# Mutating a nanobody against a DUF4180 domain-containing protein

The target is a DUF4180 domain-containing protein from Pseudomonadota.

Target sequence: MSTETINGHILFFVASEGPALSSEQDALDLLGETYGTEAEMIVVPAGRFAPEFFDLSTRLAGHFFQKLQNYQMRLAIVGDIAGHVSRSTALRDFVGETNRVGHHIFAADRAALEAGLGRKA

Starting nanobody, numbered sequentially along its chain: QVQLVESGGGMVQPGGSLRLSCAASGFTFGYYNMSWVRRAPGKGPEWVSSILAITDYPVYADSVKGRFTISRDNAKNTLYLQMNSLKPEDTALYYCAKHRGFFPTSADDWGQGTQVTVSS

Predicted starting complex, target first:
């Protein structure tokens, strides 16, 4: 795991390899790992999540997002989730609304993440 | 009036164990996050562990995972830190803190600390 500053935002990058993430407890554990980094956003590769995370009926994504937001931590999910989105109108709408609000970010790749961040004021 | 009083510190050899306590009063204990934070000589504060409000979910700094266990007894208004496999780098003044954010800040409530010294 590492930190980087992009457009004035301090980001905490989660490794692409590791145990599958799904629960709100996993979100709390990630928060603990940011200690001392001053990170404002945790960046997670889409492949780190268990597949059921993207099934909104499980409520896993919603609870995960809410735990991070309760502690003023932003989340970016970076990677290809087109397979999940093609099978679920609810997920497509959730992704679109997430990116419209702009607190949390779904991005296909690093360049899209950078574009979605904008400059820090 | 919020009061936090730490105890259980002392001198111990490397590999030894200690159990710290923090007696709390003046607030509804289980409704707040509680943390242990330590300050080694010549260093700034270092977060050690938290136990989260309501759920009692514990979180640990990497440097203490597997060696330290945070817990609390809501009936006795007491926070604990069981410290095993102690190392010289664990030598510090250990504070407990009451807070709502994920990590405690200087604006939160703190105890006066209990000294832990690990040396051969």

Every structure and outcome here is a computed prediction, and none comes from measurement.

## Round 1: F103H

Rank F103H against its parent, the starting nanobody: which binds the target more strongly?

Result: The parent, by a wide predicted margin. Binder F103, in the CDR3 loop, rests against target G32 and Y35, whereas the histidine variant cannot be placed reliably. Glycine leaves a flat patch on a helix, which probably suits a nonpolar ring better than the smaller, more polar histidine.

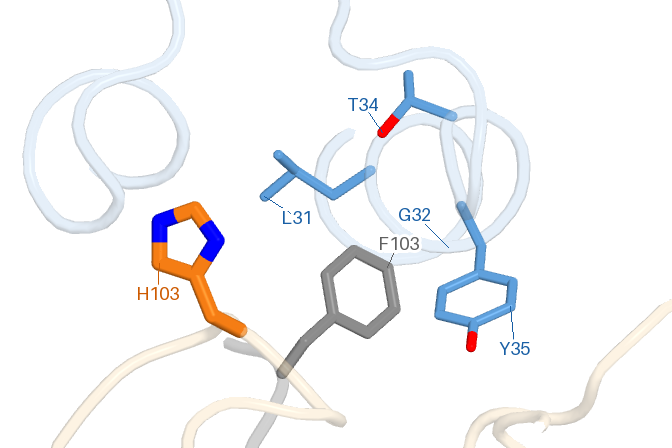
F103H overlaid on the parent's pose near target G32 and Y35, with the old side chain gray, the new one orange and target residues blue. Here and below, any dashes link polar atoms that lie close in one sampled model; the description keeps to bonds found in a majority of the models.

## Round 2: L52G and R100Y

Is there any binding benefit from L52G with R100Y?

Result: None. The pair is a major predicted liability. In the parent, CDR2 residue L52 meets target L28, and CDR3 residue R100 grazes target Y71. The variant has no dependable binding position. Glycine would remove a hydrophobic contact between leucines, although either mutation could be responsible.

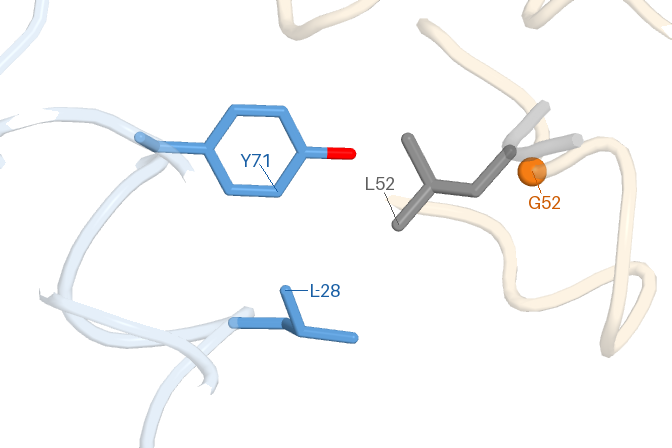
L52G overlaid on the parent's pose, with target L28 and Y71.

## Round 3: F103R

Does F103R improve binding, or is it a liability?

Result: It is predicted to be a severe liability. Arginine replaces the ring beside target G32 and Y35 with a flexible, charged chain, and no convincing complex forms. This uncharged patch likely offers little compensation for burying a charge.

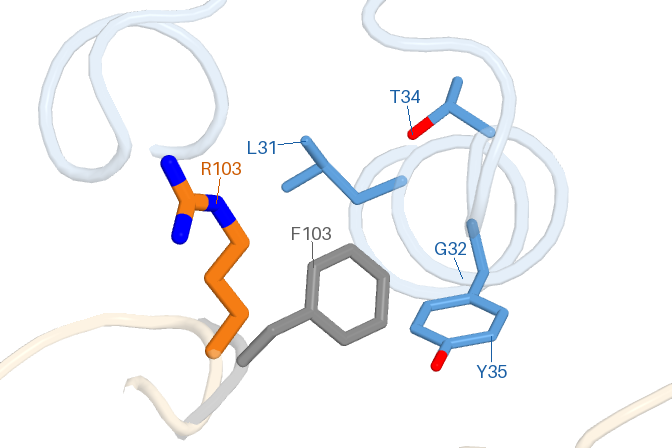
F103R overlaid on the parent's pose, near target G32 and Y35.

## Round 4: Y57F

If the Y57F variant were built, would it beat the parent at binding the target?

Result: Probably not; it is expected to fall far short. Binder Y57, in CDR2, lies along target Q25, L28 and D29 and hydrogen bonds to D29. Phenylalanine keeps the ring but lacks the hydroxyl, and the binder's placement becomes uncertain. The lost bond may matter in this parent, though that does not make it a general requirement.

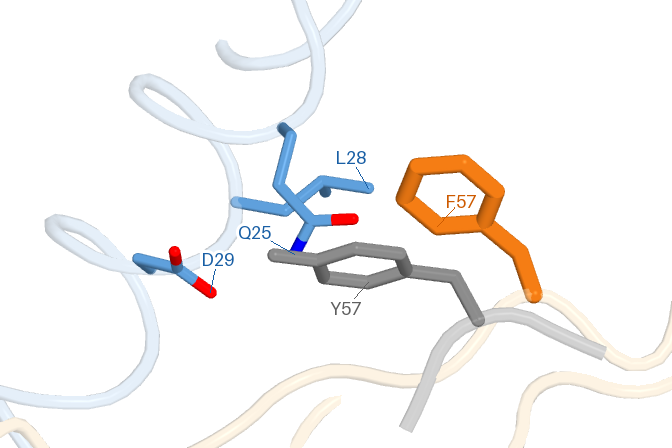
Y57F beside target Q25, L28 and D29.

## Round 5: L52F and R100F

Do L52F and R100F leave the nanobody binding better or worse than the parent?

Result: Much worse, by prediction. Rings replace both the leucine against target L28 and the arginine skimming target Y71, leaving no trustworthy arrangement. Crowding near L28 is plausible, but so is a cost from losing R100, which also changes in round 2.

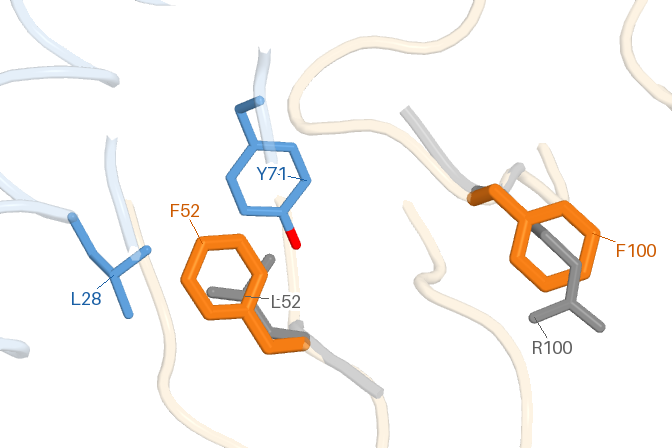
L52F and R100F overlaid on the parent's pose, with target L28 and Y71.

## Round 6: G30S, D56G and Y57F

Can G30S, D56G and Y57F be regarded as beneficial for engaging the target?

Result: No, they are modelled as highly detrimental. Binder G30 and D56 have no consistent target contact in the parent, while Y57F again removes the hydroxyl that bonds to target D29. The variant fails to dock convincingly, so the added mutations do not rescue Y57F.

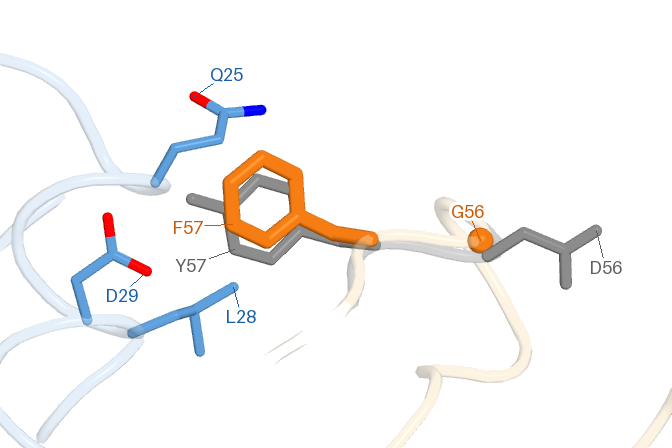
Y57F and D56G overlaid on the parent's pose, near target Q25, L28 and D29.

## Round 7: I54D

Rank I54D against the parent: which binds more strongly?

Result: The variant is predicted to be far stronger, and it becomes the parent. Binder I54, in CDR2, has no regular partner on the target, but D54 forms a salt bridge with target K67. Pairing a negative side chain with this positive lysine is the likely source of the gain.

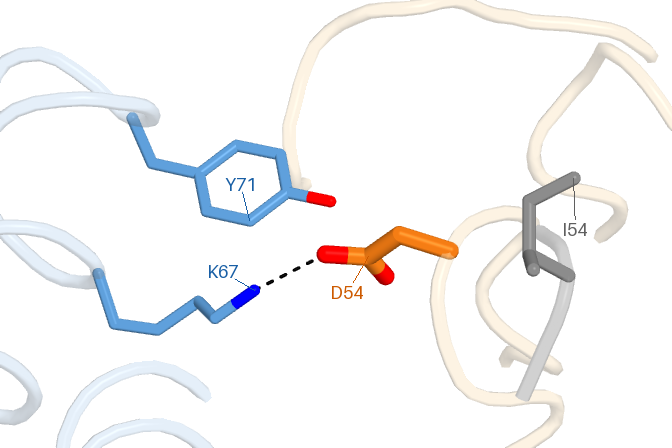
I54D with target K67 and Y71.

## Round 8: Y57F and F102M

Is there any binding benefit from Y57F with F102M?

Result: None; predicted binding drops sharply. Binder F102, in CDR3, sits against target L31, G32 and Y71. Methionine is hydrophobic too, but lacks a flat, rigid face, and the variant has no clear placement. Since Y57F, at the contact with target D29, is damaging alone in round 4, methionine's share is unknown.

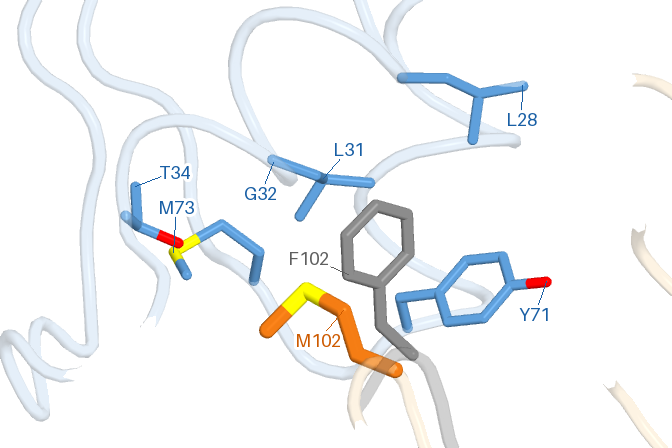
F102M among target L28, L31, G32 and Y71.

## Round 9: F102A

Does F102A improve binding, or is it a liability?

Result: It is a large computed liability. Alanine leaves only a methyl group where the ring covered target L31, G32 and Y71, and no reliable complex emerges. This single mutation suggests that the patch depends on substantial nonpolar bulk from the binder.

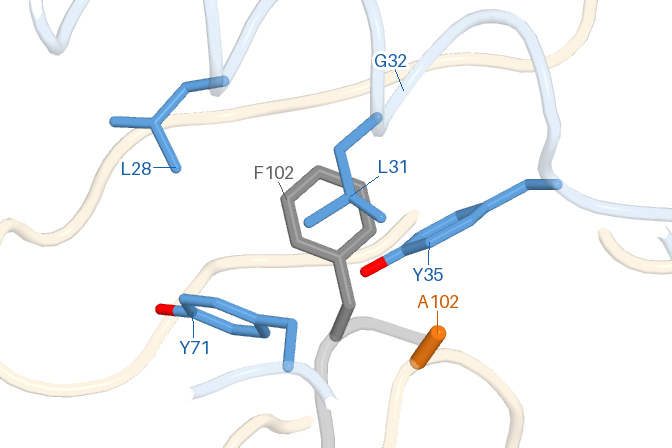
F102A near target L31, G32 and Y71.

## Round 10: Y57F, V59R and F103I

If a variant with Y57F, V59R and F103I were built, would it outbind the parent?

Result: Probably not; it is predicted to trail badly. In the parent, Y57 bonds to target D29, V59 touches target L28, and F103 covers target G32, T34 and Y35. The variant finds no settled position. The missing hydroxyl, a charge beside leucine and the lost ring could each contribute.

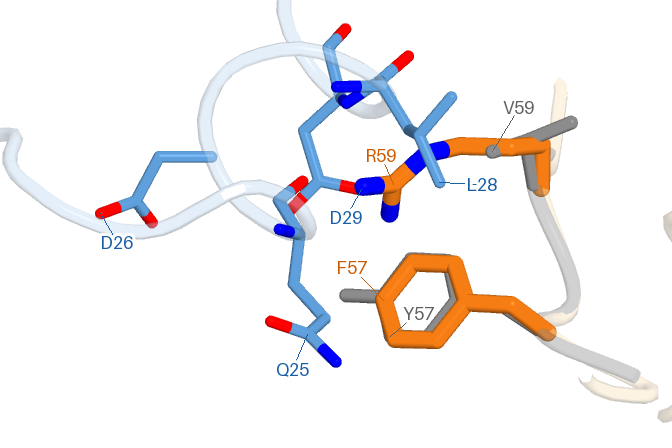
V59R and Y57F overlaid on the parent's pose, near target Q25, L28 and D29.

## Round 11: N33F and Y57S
++++++
== Task description ==
Images in the data above are to be skipped. Retype all other material exactly.

== Solution to this exercise ==
# Mutating a nanobody against a DUF4180 domain-containing protein

The target is a DUF4180 domain-containing protein from Pseudomonadota.

Target sequence: MSTETINGHILFFVASEGPALSSEQDALDLLGETYGTEAEMIVVPAGRFAPEFFDLSTRLAGHFFQKLQNYQMRLAIVGDIAGHVSRSTALRDFVGETNRVGHHIFAADRAALEAGLGRKA

Starting nanobody, numbered sequentially along its chain: QVQLVESGGGMVQPGGSLRLSCAASGFTFGYYNMSWVRRAPGKGPEWVSSILAITDYPVYADSVKGRFTISRDNAKNTLYLQMNSLKPEDTALYYCAKHRGFFPTSADDWGQGTQVTVSS

Predicted starting complex, target first:
């Protein structure tokens, strides 16, 4: 795991390899790992999540997002989730609304993440 | 009036164990996050562990995972830190803190600390 500053935002990058993430407890554990980094956003590769995370009926994504937001931590999910989105109108709408609000970010790749961040004021 | 009083510190050899306590009063204990934070000589504060409000979910700094266990007894208004496999780098003044954010800040409530010294 590492930190980087992009457009004035301090980001905490989660490794692409590791145990599958799904629960709100996993979100709390990630928060603990940011200690001392001053990170404002945790960046997670889409492949780190268990597949059921993207099934909104499980409520896993919603609870995960809410735990991070309760502690003023932003989340970016970076990677290809087109397979999940093609099978679920609810997920497509959730992704679109997430990116419209702009607190949390779904991005296909690093360049899209950078574009979605904008400059820090 | 919020009061936090730490105890259980002392001198111990490397590999030894200690159990710290923090007696709390003046607030509804289980409704707040509680943390242990330590300050080694010549260093700034270092977060050690938290136990989260309501759920009692514990979180640990990497440097203490597997060696330290945070817990609390809501009936006795007491926070604990069981410290095993102690190392010289664990030598510090250990504070407990009451807070709502994920990590405690200087604006939160703190105890006066209990000294832990690990040396051969």

Every structure and outcome here is a computed prediction, and none comes from measurement.

## Round 1: F103H

Rank F103H against its parent, the starting nanobody: which binds the target more strongly?

Result: The parent, by a wide predicted margin. Binder F103, in the CDR3 loop, rests against target G32 and Y35, whereas the histidine variant cannot be placed reliably. Glycine leaves a flat patch on a helix, which probably suits a nonpolar ring better than the smaller, more polar histidine.

F103H overlaid on the parent's pose near target G32 and Y35, with the old side chain gray, the new one orange and target residues blue. Here and below, any dashes link polar atoms that lie close in one sampled model; the description keeps to bonds found in a majority of the models.

## Round 2: L52G and R100Y

Is there any binding benefit from L52G with R100Y?

Result: None. The pair is a major predicted liability. In the parent, CDR2 residue L52 meets target L28, and CDR3 residue R100 grazes target Y71. The variant has no dependable binding position. Glycine would remove a hydrophobic contact between leucines, although either mutation could be responsible.

L52G overlaid on the parent's pose, with target L28 and Y71.

## Round 3: F103R

Does F103R improve binding, or is it a liability?

Result: It is predicted to be a severe liability. Arginine replaces the ring beside target G32 and Y35 with a flexible, charged chain, and no convincing complex forms. This uncharged patch likely offers little compensation for burying a charge.

F103R overlaid on the parent's pose, near target G32 and Y35.

## Round 4: Y57F

If the Y57F variant were built, would it beat the parent at binding the target?

Result: Probably not; it is expected to fall far short. Binder Y57, in CDR2, lies along target Q25, L28 and D29 and hydrogen bonds to D29. Phenylalanine keeps the ring but lacks the hydroxyl, and the binder's placement becomes uncertain. The lost bond may matter in this parent, though that does not make it a general requirement.

Y57F beside target Q25, L28 and D29.

## Round 5: L52F and R100F

Do L52F and R100F leave the nanobody binding better or worse than the parent?

Result: Much worse, by prediction. Rings replace both the leucine against target L28 and the arginine skimming target Y71, leaving no trustworthy arrangement. Crowding near L28 is plausible, but so is a cost from losing R100, which also changes in round 2.

L52F and R100F overlaid on the parent's pose, with target L28 and Y71.

## Round 6: G30S, D56G and Y57F

Can G30S, D56G and Y57F be regarded as beneficial for engaging the target?

Result: No, they are modelled as highly detrimental. Binder G30 and D56 have no consistent target contact in the parent, while Y57F again removes the hydroxyl that bonds to target D29. The variant fails to dock convincingly, so the added mutations do not rescue Y57F.

Y57F and D56G overlaid on the parent's pose, near target Q25, L28 and D29.

## Round 7: I54D

Rank I54D against the parent: which binds more strongly?

Result: The variant is predicted to be far stronger, and it becomes the parent. Binder I54, in CDR2, has no regular partner on the target, but D54 forms a salt bridge with target K67. Pairing a negative side chain with this positive lysine is the likely source of the gain.

I54D with target K67 and Y71.

## Round 8: Y57F and F102M

Is there any binding benefit from Y57F with F102M?

Result: None; predicted binding drops sharply. Binder F102, in CDR3, sits against target L31, G32 and Y71. Methionine is hydrophobic too, but lacks a flat, rigid face, and the variant has no clear placement. Since Y57F, at the contact with target D29, is damaging alone in round 4, methionine's share is unknown.

F102M among target L28, L31, G32 and Y71.

## Round 9: F102A

Does F102A improve binding, or is it a liability?

Result: It is a large computed liability. Alanine leaves only a methyl group where the ring covered target L31, G32 and Y71, and no reliable complex emerges. This single mutation suggests that the patch depends on substantial nonpolar bulk from the binder.

F102A near target L31, G32 and Y71.

## Round 10: Y57F, V59R and F103I

If a variant with Y57F, V59R and F103I were built, would it outbind the parent?

Result: Probably not; it is predicted to trail badly. In the parent, Y57 bonds to target D29, V59 touches target L28, and F103 covers target G32, T34 and Y35. The variant finds no settled position. The missing hydroxyl, a charge beside leucine and the lost ring could each contribute.

V59R and Y57F overlaid on the parent's pose, near target Q25, L28 and D29.

## Round 11: N33F and Y57S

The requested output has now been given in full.